Нарядный и торжественный Владик топчется у каменного парапета перед костелом, я машу ему рукой, и он смущенно улыбается в ответ. Дядя Митя пытается угомонить расшалившихся младших братьев. Папа направляется к ним, я бегу навстречу тете и Але. Аля смотрит вокруг темными бусинами глаз, ей еще не приходилось видеть столько народу сразу. Тетя решительно полагает, что это возможно: войти внутрь костела, минуя все очаги столпотворения. Нам с Алей смешно, потому что мы без конца топчемся по чьим-то ногам. Пребывая в радостном возбуждении, мы окончательно забываемся и распускаемся, от рук отбиваемся, и, когда я, как старшая, ловлю на себе несколько чужих укоризненных взглядов, мне приходится напомнить себе правила приличия и поведения в храме.

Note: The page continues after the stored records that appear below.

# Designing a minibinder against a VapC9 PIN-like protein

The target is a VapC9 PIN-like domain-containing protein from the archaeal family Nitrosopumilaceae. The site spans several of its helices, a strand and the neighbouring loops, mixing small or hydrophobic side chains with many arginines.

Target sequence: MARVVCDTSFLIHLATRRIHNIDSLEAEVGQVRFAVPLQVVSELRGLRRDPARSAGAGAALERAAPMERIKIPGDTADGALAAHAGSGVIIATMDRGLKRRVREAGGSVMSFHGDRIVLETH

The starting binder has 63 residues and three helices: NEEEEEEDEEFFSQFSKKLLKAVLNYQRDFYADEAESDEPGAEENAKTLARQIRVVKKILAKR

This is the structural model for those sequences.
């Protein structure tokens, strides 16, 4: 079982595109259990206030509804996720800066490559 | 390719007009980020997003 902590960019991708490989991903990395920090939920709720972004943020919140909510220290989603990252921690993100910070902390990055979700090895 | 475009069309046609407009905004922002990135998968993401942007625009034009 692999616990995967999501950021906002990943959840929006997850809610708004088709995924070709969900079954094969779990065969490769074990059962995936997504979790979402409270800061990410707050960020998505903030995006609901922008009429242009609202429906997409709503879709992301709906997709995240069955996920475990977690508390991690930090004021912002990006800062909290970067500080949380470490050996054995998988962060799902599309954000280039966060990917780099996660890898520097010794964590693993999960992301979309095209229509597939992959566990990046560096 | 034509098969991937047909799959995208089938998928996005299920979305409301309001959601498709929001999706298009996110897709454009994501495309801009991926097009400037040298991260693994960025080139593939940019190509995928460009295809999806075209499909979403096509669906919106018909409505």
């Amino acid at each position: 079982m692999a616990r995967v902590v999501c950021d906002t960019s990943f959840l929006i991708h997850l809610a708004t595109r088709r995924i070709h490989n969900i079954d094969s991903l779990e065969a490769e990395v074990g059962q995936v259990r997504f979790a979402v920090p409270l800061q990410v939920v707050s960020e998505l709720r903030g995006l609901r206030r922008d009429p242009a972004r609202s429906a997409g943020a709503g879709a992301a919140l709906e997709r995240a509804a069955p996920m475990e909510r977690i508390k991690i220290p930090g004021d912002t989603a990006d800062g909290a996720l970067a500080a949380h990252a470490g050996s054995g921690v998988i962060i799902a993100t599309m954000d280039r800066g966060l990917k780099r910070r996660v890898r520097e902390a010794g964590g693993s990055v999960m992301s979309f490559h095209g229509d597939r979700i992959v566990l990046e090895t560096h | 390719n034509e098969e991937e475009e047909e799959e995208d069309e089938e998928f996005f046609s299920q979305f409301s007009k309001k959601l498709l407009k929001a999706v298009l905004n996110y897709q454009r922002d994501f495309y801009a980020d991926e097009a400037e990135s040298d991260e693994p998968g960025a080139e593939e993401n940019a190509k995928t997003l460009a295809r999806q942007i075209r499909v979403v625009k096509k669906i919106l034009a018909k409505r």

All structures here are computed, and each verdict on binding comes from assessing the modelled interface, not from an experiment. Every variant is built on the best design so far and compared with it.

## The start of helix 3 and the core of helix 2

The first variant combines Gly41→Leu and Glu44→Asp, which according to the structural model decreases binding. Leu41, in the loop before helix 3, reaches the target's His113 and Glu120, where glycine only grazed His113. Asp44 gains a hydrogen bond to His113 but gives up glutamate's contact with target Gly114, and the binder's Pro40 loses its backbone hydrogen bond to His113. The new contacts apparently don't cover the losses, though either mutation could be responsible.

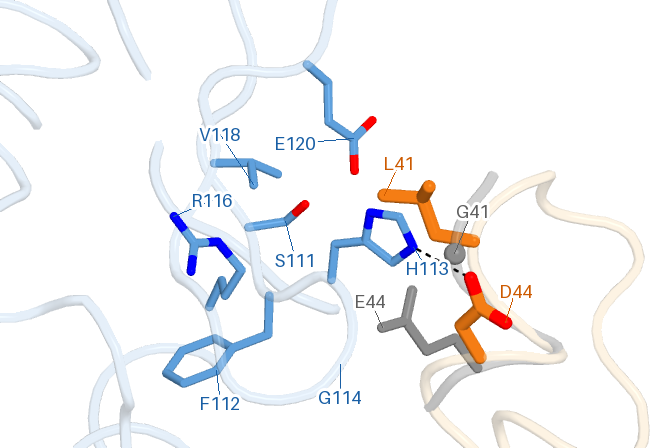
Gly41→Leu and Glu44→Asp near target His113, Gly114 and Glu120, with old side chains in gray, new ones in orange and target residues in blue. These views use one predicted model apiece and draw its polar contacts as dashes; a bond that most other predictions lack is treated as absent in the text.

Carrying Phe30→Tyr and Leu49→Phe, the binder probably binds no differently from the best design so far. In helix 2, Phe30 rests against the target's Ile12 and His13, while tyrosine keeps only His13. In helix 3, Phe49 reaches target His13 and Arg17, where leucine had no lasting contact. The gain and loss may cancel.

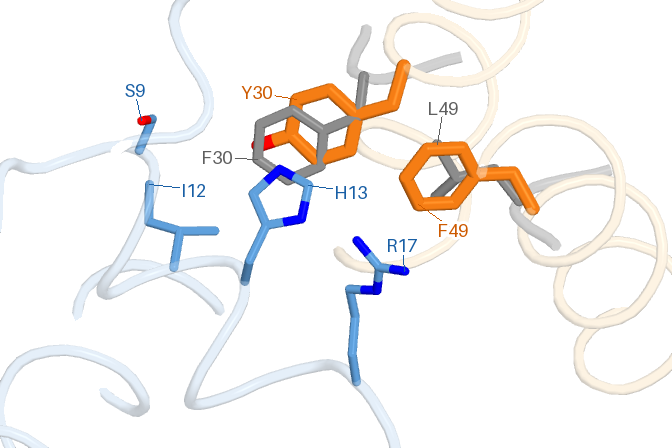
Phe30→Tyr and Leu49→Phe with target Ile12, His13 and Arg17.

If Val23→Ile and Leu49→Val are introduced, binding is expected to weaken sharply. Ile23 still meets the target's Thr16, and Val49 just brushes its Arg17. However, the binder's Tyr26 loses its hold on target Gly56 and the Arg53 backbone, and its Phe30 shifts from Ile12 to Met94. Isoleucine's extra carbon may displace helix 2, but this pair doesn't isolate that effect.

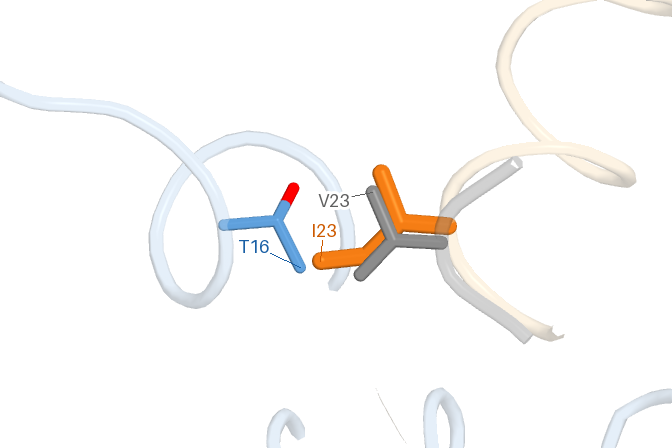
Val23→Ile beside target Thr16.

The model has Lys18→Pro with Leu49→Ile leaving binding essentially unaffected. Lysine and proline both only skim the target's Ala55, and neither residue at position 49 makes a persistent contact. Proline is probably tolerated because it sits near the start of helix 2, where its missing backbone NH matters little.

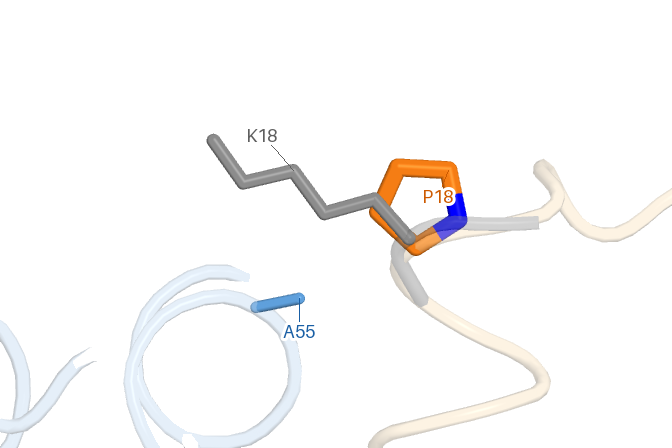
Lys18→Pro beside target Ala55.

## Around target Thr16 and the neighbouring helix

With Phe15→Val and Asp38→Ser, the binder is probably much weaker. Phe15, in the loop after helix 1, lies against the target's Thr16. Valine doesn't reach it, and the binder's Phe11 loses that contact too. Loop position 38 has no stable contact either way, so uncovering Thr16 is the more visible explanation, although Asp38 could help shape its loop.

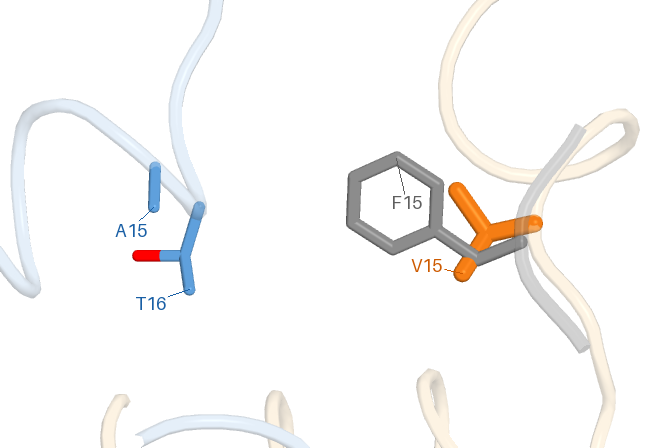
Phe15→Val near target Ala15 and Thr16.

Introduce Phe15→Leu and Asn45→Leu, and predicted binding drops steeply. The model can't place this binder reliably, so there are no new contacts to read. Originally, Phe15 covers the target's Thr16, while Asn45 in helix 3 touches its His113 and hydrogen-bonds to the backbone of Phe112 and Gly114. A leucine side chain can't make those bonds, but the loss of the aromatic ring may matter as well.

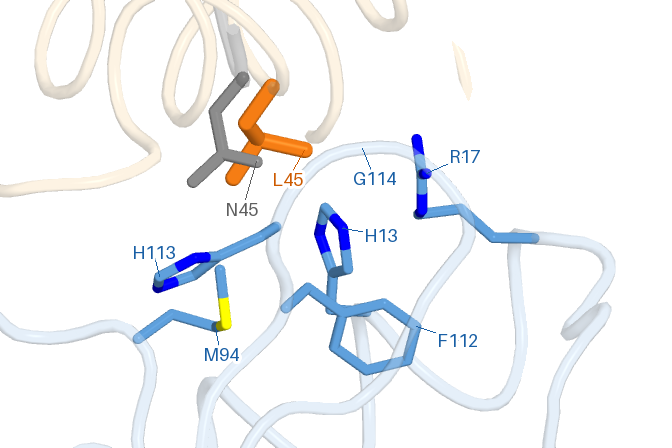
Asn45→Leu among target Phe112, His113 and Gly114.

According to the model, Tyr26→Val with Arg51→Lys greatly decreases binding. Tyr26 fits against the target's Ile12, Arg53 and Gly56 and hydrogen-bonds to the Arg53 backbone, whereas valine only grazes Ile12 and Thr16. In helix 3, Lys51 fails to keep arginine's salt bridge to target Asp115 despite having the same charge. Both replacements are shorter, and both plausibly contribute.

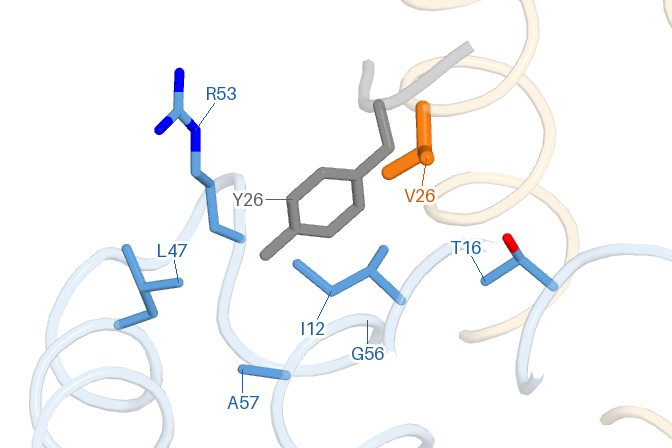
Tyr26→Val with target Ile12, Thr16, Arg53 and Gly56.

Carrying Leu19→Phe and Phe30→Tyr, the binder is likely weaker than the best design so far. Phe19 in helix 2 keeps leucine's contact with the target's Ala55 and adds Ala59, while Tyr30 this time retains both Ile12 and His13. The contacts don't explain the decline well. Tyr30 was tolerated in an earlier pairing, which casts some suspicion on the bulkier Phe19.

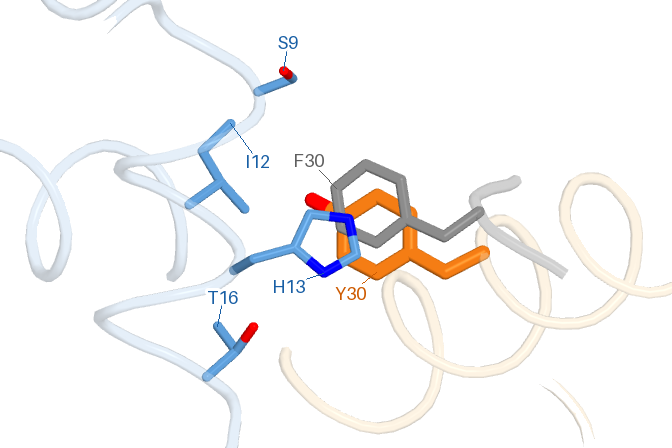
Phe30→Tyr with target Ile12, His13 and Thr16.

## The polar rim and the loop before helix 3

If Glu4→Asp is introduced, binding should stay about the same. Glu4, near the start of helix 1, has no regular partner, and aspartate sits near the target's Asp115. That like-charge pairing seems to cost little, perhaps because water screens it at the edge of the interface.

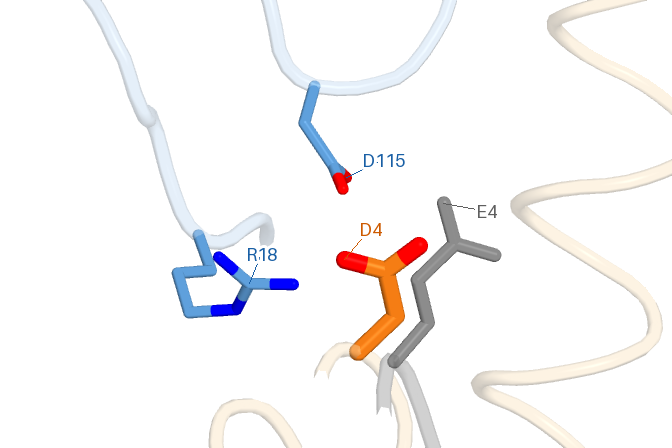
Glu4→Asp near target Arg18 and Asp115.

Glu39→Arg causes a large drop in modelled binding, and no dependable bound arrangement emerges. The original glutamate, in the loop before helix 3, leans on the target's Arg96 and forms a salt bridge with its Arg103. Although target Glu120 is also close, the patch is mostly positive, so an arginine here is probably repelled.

Вместе с тем меня переполняют различные сведения, и мне не терпится поделиться ими с Алей. Разумеется, она не может знать всех святых, которые живут здесь на каждом углу, ведь она пока не ходит в костел так часто, как я. Ей невдомек, сколько волшебства творится здесь, если хорошенько приглядеться. Однако нам не удается пробраться за пределы притвора. Тетя целиком и полностью погружается в молитву, я вспоминаю, что хотела показать Але, какое красивое яйцо себе выбрала, но все яйца остались у папы. Нестройный хор верующих запевает «Аллилуйю», тетя фальшиво вторит ему, в толпе начинается волнение, людской поток немного продвигается вперед и открывает нашим с Алей взорам большое распятие у входа.
Пока Аля серьезно разглядывает его, я пытаюсь вполголоса объяснить ей, что это и есть тот самый Иисус, который сегодня воскрес, то есть восстал из мертвых. Совершенно непонятно, понимает ли Аля значение слова «мертвый». Но Аля, кажется, уже прониклась моими словами. Или вовсе их не слышит.
– Осторозно! Упадёс! – сочувственно предостерегает она, обращаясь к распятию.
Я озадаченно смотрю на Христа.
Иисус-гимнаст в терновом венце как ни в чем не бывало висит на своем кресте, хотя сегодня у него выходной.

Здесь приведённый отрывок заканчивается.